Transport Minister Marc Garneau announced last week that the government was changing the rules regarding foreign ownership of Canadian airlines. The goal is to lower air fares so Canadians can fly more. But there's a problem. Tom Walkom writes:
Aviation fuel gives off carbon when burned. It also gives off other particulates that, because they are deposited in the upper atmosphere, contribute to global warming.True, air travel is a relatively minor contributor to climate change. The David Suzuki Foundation estimates it is responsible for between four and nine per cent of global greenhouse gas emissions.In Canada, according to the 2012 transport department report, domestic air travel on its own accounts for just one per cent of carbon emissions.But these figures are on the rise. The Suzuki Foundation reckons the carbon dioxide emissions from international aviation have grown by 83 per cent since 1990. The transport department report says Canadian emissions rose between 2001 and 2010 in spite of successful efforts by airlines to increase fuel efficiency.

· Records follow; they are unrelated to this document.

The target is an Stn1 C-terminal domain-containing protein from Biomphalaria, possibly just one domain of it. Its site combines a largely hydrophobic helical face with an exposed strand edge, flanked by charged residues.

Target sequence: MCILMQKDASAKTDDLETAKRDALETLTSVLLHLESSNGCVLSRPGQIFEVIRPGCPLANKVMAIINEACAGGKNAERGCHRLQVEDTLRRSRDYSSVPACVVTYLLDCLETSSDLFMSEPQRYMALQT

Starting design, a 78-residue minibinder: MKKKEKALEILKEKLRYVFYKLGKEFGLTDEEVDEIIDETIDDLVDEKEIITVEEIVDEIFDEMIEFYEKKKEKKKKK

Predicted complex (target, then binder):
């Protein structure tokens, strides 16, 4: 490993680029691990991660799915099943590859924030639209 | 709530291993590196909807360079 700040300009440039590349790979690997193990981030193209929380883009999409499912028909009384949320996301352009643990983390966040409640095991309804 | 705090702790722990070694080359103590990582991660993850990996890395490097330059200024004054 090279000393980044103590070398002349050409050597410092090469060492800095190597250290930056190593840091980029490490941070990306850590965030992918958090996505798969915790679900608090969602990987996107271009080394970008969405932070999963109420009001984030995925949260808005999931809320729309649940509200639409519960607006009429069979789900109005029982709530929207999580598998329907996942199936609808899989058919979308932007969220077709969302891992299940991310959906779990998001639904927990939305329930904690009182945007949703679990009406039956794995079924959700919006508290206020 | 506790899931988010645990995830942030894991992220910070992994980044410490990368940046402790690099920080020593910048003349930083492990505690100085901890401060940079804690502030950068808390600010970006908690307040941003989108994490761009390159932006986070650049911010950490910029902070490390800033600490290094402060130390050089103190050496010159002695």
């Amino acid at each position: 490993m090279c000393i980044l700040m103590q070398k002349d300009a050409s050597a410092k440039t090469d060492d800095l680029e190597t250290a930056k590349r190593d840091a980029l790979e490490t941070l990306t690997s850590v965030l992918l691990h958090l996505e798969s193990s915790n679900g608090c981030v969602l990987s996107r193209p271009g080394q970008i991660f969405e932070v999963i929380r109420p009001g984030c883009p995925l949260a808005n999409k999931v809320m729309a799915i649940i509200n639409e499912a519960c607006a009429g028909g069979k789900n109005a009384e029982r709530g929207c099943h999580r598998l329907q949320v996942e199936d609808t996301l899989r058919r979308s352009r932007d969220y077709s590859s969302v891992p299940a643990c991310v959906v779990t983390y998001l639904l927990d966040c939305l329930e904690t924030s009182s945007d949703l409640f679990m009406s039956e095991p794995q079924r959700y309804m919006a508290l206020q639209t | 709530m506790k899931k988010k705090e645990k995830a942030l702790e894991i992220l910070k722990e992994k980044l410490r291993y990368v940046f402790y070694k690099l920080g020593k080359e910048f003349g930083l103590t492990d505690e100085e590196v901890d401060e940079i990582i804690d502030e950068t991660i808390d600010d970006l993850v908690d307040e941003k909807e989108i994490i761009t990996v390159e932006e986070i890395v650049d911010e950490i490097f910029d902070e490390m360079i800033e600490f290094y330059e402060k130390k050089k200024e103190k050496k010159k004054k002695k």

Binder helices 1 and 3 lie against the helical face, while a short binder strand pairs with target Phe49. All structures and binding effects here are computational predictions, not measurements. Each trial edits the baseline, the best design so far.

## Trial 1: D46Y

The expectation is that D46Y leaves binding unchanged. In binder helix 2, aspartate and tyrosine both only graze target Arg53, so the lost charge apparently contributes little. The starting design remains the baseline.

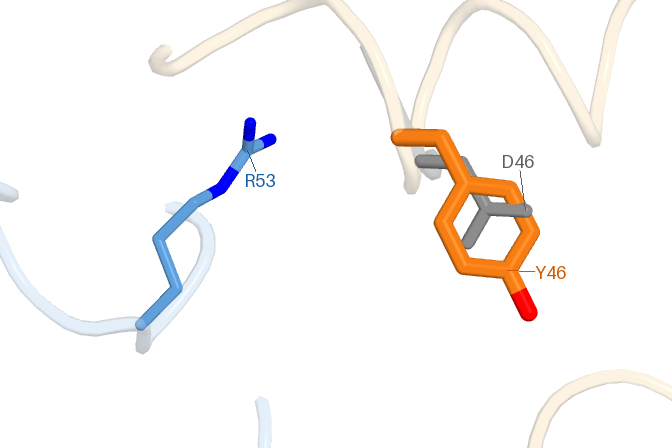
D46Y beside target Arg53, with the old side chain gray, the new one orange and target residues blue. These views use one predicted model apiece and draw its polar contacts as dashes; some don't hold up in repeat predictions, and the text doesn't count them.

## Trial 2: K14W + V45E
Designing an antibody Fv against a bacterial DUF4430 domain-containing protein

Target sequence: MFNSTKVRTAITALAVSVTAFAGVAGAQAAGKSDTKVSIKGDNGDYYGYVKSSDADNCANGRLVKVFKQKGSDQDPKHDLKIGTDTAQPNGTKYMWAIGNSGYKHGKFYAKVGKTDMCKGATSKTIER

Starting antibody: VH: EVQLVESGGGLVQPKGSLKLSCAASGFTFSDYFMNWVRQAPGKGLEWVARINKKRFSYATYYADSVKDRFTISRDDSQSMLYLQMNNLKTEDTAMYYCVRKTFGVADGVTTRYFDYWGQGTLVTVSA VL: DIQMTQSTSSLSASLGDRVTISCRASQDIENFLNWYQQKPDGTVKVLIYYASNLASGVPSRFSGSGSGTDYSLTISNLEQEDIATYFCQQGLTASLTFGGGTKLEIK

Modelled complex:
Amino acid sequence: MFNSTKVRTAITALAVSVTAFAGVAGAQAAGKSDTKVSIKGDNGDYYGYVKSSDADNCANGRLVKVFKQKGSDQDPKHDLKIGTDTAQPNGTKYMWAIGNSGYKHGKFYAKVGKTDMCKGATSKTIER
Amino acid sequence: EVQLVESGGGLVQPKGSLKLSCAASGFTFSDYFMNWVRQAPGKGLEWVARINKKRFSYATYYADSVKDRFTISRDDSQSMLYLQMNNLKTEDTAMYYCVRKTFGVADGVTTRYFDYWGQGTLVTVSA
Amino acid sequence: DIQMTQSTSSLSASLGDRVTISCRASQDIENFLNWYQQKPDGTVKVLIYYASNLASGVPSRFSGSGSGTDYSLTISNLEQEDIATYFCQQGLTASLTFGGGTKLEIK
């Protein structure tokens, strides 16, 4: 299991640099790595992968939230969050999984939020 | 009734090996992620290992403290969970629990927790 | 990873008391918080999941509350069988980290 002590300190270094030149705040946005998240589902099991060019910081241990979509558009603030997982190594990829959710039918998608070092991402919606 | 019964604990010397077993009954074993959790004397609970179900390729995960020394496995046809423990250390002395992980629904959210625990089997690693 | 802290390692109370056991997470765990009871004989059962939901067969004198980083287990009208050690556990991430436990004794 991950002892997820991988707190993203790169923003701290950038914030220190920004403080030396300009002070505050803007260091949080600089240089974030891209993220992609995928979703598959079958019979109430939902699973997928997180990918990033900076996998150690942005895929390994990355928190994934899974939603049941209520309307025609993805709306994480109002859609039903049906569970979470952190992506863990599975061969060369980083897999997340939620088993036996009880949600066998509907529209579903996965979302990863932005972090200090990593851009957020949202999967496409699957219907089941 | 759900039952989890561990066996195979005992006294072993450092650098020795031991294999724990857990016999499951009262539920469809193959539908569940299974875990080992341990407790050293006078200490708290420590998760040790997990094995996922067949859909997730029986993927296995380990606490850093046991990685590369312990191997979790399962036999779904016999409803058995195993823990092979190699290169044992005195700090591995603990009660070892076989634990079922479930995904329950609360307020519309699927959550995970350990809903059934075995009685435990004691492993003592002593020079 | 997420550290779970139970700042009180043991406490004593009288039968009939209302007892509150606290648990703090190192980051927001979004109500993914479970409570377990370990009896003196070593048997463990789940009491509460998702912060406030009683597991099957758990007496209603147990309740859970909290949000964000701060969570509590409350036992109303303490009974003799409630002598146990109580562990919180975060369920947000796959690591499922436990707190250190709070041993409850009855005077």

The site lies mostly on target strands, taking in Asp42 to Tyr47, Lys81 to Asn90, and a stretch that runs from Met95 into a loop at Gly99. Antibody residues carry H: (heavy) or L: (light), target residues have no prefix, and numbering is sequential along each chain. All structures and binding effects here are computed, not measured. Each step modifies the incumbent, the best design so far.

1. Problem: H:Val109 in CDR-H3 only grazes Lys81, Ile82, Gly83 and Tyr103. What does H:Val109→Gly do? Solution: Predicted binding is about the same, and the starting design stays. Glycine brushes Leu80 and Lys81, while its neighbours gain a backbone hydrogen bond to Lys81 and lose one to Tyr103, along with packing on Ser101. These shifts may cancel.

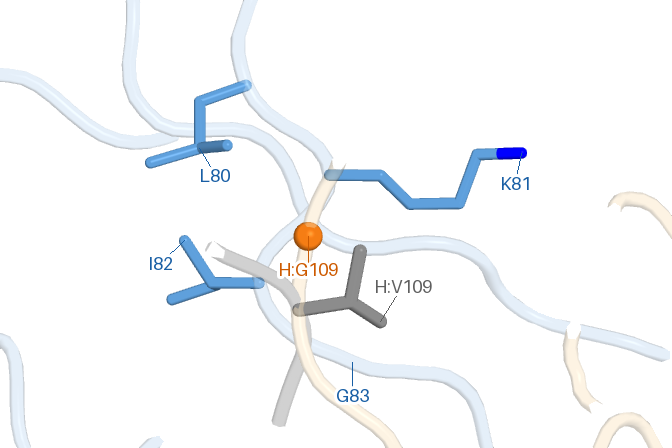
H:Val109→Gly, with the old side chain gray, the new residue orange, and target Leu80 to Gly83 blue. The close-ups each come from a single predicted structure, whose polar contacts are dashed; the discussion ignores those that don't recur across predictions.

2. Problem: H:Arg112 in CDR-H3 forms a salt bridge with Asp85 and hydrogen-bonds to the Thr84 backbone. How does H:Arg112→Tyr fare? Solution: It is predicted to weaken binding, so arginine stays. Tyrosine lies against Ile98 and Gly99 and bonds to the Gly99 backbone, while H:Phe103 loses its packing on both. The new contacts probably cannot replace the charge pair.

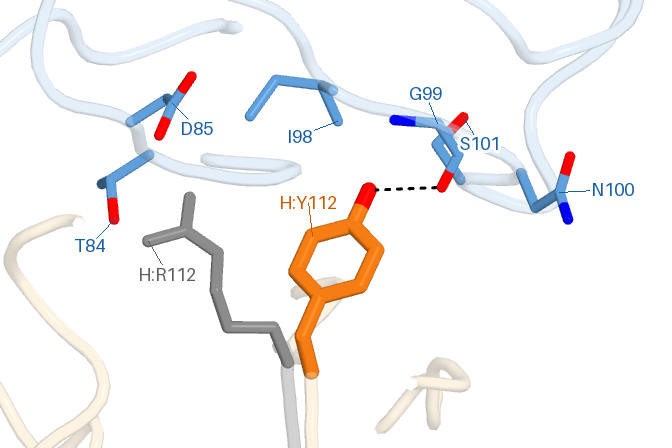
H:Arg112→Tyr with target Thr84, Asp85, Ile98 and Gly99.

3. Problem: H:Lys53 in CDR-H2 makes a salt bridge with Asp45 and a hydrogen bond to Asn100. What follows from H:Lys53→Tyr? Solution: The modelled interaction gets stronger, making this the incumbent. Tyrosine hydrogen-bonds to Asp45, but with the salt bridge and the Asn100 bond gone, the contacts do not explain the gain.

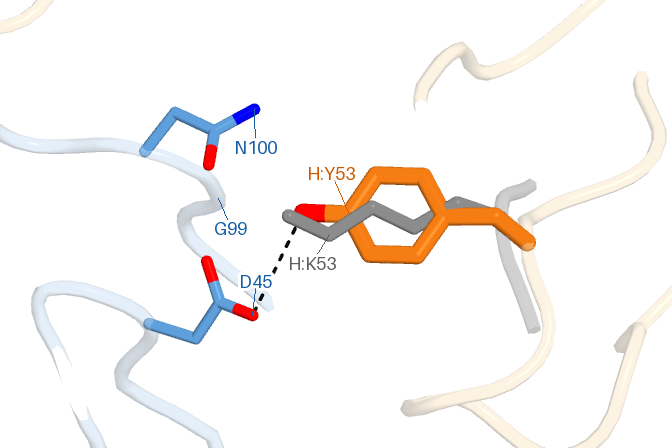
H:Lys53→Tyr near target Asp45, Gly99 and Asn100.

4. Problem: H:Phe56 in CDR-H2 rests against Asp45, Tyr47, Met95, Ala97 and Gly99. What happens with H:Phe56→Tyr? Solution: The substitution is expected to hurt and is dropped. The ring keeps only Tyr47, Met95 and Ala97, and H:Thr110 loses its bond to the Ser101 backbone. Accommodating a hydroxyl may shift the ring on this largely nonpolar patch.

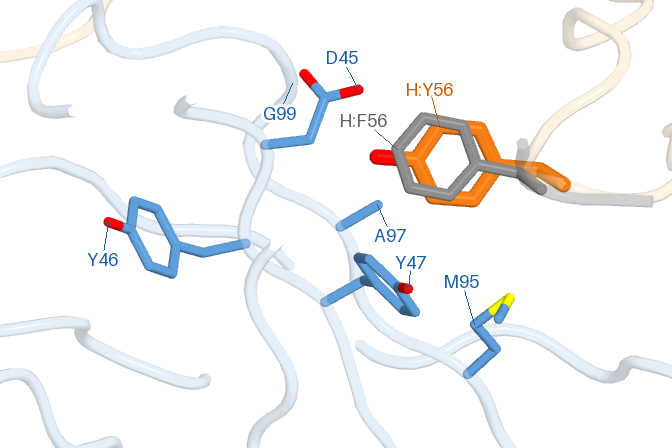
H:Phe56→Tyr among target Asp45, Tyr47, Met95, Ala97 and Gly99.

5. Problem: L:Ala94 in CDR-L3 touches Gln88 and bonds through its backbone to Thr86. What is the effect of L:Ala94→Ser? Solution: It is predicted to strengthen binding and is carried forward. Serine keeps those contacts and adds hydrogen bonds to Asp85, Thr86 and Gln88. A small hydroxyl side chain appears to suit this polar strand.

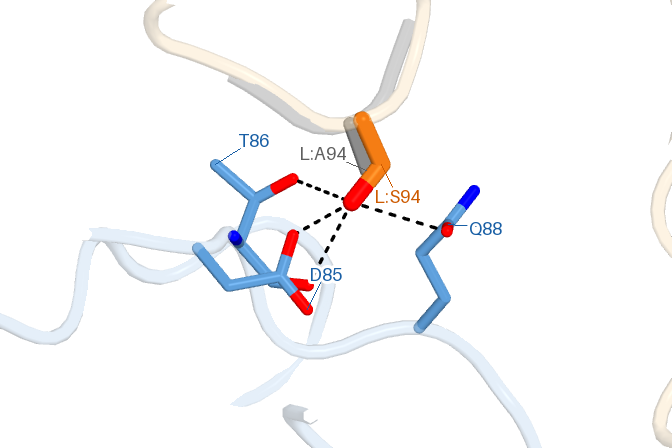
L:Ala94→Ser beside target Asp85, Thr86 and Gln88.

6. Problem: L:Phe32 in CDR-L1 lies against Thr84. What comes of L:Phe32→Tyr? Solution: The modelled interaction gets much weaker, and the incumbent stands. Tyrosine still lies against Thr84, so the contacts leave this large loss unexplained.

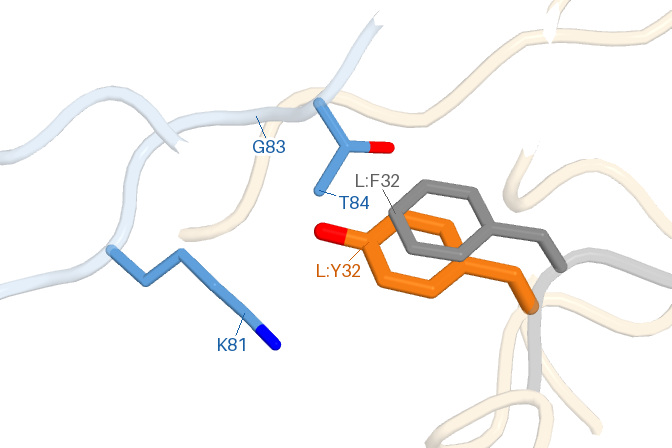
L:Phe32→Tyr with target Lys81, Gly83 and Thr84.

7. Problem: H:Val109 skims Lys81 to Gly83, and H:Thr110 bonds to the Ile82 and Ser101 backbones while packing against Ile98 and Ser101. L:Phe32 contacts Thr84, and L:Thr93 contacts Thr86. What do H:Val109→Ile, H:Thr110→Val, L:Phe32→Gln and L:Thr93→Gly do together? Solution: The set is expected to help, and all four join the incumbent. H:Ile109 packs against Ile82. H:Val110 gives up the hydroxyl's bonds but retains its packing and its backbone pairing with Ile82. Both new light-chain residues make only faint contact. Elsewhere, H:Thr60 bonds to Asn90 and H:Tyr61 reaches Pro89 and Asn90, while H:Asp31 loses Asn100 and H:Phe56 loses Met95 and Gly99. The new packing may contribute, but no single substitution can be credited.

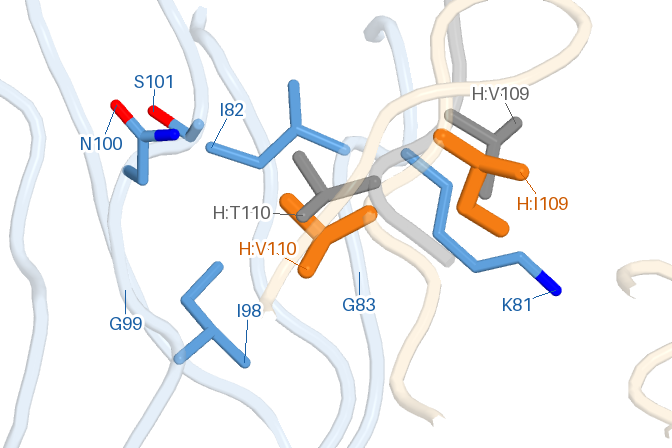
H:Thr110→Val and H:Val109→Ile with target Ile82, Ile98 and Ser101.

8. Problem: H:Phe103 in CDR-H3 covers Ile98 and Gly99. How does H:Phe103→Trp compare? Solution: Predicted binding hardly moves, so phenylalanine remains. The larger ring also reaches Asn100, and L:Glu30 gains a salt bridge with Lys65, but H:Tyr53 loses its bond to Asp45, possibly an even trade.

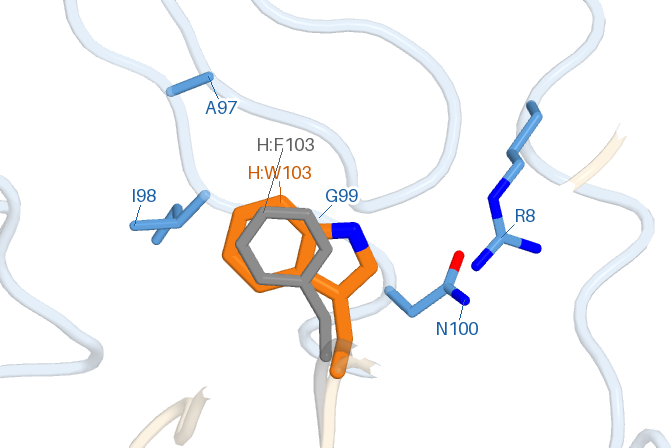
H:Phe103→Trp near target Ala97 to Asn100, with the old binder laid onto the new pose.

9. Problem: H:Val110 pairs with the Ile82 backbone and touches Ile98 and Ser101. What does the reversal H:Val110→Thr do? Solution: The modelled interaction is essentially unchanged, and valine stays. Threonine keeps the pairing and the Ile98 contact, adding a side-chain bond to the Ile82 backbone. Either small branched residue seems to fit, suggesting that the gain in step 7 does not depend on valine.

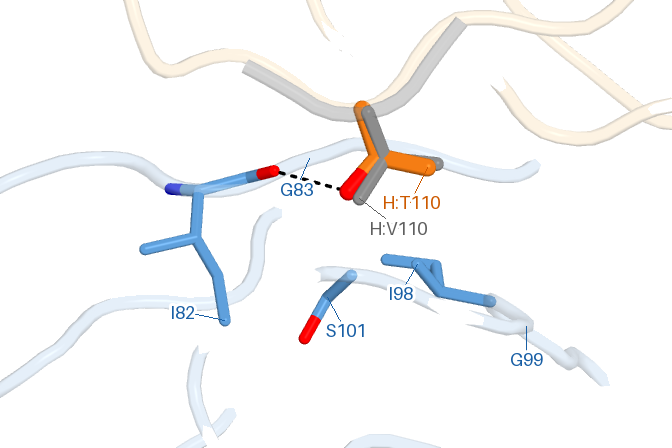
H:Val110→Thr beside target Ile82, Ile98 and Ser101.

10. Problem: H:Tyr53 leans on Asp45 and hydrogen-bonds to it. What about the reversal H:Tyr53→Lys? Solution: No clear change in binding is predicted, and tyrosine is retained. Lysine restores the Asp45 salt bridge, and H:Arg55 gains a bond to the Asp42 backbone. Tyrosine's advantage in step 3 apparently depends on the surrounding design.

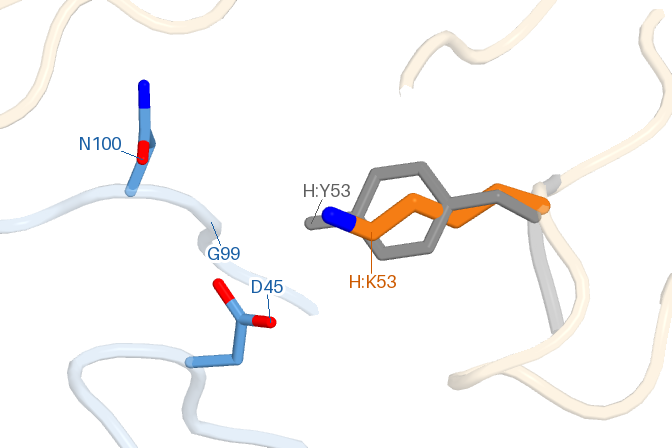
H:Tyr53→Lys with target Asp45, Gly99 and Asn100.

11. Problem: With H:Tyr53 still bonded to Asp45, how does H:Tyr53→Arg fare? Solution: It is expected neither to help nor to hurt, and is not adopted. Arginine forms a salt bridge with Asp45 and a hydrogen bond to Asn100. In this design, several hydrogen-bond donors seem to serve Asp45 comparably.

The goal of lower airfares makes it more difficult to meet Canada's commitments under the Paris climate change agreement. When a doctor writes a prescription he or she has a duty to make sure that the prescription doesn't clash with or undercut another prescription. In effect, the government is practising bad medicine:
Long-distance air travel can never be eliminated, particularly in a big country like Canada. But a government serious about climate change could focus on other, more energy-efficient forms of transportation, such as buses and trains for short-haul trips.
I expect Trudeau’s government, like those before it, will balk when it comes to doing something on this or anything else that might significantly improve passenger rail service in Canada.
Something's got to give. There are better prescriptions.